'''

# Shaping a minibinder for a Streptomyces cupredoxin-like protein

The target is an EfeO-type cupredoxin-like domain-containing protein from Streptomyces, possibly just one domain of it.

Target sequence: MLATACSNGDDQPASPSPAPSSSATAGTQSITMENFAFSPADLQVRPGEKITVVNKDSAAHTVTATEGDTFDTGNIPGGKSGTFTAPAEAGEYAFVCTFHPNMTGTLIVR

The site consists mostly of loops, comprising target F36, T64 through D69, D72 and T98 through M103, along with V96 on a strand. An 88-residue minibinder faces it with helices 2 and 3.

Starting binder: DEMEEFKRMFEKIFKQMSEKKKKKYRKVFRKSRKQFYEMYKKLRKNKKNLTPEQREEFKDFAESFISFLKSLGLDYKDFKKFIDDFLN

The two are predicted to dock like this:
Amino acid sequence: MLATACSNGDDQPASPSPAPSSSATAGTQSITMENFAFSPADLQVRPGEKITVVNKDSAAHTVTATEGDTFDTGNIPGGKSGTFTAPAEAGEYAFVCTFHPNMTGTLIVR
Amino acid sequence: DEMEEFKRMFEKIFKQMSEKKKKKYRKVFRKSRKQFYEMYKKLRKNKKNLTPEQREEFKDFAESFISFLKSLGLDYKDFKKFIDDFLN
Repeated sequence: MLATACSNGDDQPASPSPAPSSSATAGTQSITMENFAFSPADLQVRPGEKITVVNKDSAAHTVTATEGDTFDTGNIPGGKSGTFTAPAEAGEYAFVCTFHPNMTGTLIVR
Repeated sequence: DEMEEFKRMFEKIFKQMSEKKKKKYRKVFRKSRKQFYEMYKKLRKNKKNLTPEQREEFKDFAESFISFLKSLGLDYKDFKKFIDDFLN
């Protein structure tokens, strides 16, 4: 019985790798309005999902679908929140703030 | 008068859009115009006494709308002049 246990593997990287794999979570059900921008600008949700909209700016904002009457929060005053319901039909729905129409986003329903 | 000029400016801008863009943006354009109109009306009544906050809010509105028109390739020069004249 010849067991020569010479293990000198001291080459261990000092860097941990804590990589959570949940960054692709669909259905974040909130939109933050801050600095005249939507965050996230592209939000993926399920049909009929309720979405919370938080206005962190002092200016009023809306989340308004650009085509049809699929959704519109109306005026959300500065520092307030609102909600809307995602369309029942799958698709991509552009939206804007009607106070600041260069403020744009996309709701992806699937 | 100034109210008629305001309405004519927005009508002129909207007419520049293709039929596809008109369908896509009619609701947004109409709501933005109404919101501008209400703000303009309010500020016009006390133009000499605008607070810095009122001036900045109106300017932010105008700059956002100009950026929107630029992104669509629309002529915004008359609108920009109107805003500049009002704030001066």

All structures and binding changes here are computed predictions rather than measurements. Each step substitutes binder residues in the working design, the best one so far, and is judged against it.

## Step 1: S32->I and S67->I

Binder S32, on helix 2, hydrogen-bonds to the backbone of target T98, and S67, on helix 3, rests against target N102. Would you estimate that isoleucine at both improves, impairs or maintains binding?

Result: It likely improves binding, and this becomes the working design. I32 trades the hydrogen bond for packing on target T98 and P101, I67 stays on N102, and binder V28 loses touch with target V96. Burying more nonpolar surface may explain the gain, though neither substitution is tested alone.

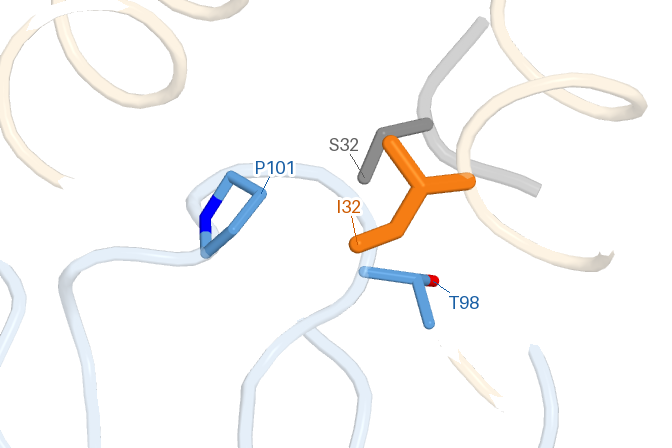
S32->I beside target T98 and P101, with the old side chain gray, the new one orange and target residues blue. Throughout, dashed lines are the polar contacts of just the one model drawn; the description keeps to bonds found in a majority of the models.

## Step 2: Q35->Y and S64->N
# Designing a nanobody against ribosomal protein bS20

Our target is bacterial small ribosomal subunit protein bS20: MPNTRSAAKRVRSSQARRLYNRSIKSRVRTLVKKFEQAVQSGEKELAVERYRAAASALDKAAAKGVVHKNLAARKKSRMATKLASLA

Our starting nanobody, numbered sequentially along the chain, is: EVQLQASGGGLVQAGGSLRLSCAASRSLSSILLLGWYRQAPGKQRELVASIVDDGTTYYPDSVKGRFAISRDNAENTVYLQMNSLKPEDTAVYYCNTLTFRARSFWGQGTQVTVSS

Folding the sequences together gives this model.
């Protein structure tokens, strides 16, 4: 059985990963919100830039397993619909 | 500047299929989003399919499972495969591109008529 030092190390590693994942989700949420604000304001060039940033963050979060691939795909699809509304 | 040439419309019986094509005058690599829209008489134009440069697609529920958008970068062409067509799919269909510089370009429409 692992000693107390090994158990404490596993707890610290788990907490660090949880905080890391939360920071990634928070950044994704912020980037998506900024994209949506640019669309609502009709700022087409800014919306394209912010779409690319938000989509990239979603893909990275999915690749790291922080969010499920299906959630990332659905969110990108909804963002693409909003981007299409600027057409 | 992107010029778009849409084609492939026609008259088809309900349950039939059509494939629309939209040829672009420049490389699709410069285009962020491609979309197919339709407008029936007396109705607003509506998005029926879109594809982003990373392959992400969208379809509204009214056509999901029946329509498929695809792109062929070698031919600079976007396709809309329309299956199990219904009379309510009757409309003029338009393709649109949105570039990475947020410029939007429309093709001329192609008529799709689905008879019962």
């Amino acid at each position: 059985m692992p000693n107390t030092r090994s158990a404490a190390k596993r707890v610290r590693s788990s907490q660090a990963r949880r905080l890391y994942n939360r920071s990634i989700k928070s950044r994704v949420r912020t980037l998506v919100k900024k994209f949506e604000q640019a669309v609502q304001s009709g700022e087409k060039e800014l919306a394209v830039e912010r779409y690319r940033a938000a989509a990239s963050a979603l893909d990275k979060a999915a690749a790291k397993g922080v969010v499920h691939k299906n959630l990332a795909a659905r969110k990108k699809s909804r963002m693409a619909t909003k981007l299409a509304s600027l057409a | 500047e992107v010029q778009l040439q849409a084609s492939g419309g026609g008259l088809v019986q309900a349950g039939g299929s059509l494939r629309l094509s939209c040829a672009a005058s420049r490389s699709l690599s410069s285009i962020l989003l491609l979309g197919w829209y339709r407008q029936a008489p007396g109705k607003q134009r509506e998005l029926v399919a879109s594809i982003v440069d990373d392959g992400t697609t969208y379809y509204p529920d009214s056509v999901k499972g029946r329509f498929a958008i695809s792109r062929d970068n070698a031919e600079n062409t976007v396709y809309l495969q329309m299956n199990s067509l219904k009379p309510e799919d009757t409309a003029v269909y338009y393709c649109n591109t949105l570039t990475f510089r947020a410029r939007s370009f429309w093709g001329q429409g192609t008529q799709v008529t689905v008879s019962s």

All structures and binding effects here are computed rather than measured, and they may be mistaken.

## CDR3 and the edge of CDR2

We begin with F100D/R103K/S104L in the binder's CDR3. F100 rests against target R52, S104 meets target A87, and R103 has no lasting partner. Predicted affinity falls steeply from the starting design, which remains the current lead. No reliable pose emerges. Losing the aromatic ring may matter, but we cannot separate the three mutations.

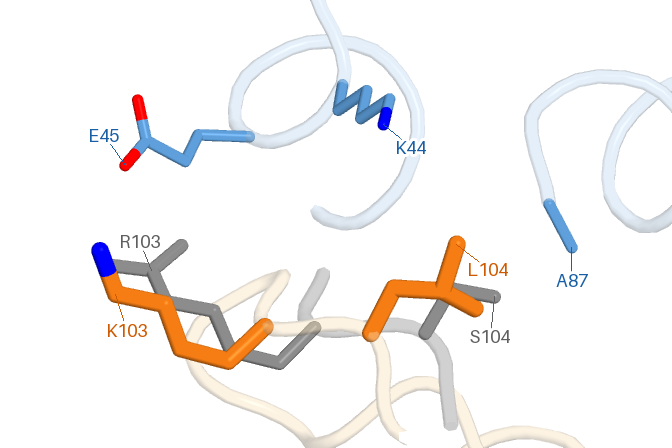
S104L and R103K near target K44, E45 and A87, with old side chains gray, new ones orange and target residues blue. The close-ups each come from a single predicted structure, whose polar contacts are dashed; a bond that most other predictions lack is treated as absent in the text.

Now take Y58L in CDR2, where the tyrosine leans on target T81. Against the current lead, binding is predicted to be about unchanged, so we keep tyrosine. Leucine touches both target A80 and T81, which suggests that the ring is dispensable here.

'''
'''

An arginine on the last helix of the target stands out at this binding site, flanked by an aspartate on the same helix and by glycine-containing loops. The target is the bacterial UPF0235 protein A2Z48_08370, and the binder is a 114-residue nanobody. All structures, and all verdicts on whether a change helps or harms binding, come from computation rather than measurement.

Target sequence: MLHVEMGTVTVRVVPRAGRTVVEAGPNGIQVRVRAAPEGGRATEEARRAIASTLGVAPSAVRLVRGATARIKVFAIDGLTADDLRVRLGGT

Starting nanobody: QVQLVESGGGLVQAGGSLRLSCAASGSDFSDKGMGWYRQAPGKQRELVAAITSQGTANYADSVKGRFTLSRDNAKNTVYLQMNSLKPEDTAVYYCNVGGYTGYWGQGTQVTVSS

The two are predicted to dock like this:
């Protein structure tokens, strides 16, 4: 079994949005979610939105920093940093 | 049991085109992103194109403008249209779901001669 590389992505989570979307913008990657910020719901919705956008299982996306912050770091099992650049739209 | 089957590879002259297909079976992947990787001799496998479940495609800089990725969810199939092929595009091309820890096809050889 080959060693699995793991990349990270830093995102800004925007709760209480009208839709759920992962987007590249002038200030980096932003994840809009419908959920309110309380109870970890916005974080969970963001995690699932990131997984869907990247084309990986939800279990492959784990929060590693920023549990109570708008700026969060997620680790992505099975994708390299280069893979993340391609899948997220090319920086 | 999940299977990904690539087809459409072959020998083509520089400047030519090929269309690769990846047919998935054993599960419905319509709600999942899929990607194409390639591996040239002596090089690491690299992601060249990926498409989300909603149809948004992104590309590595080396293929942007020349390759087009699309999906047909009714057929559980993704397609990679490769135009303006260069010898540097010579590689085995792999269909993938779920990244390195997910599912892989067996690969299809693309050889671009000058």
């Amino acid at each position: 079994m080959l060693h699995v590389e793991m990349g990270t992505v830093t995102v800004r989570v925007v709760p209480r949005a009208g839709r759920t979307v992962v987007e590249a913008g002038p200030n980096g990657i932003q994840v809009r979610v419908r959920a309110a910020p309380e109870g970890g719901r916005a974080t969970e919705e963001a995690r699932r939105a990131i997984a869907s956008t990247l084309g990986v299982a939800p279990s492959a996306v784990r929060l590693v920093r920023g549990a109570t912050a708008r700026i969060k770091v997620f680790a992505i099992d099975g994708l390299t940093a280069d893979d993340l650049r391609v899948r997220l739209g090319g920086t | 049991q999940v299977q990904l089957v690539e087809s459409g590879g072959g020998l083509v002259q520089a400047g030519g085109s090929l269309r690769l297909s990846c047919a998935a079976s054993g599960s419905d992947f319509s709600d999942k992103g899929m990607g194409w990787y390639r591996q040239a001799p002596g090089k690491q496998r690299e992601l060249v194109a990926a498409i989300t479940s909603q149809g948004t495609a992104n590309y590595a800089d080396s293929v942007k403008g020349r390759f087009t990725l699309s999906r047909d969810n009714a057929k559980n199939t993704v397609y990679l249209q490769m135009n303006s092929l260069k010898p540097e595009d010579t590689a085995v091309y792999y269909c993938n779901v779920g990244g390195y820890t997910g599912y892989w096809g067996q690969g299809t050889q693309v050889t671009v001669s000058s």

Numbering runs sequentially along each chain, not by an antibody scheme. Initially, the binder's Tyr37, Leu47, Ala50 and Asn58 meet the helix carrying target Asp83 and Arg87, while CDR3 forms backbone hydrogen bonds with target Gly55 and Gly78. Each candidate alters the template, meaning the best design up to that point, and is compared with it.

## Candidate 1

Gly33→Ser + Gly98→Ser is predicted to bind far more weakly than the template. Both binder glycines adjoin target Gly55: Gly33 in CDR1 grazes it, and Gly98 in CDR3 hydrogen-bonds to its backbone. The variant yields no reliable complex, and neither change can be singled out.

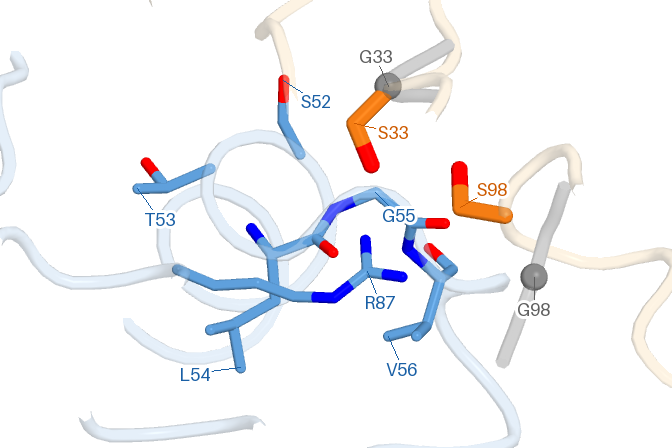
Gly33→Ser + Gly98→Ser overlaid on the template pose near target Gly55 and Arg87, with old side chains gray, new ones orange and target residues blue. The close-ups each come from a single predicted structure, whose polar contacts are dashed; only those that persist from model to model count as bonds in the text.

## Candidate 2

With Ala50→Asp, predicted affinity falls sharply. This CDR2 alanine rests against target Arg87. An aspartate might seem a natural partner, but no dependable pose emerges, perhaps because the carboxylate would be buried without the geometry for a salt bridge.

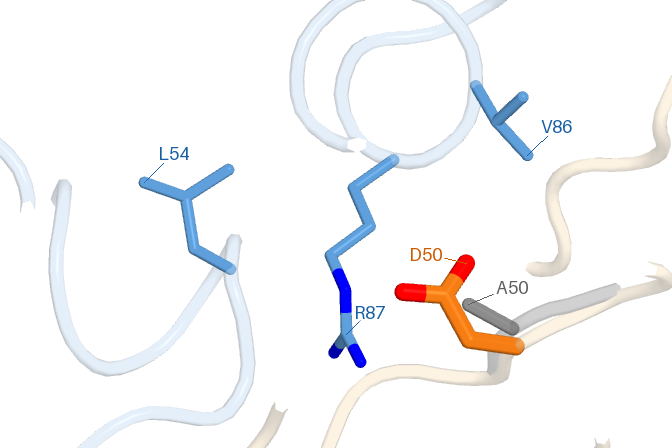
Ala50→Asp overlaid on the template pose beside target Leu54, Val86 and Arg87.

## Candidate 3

'''

Each line in the data that holds the string "just" must be returned.

(COMPLETED EXERCISE):
The target is an EfeO-type cupredoxin-like domain-containing protein from Streptomyces, possibly just one domain of it.
S32->I beside target T98 and P101, with the old side chain gray, the new one orange and target residues blue. Throughout, dashed lines are the polar contacts of just the one model drawn; the description keeps to bonds found in a majority of the models.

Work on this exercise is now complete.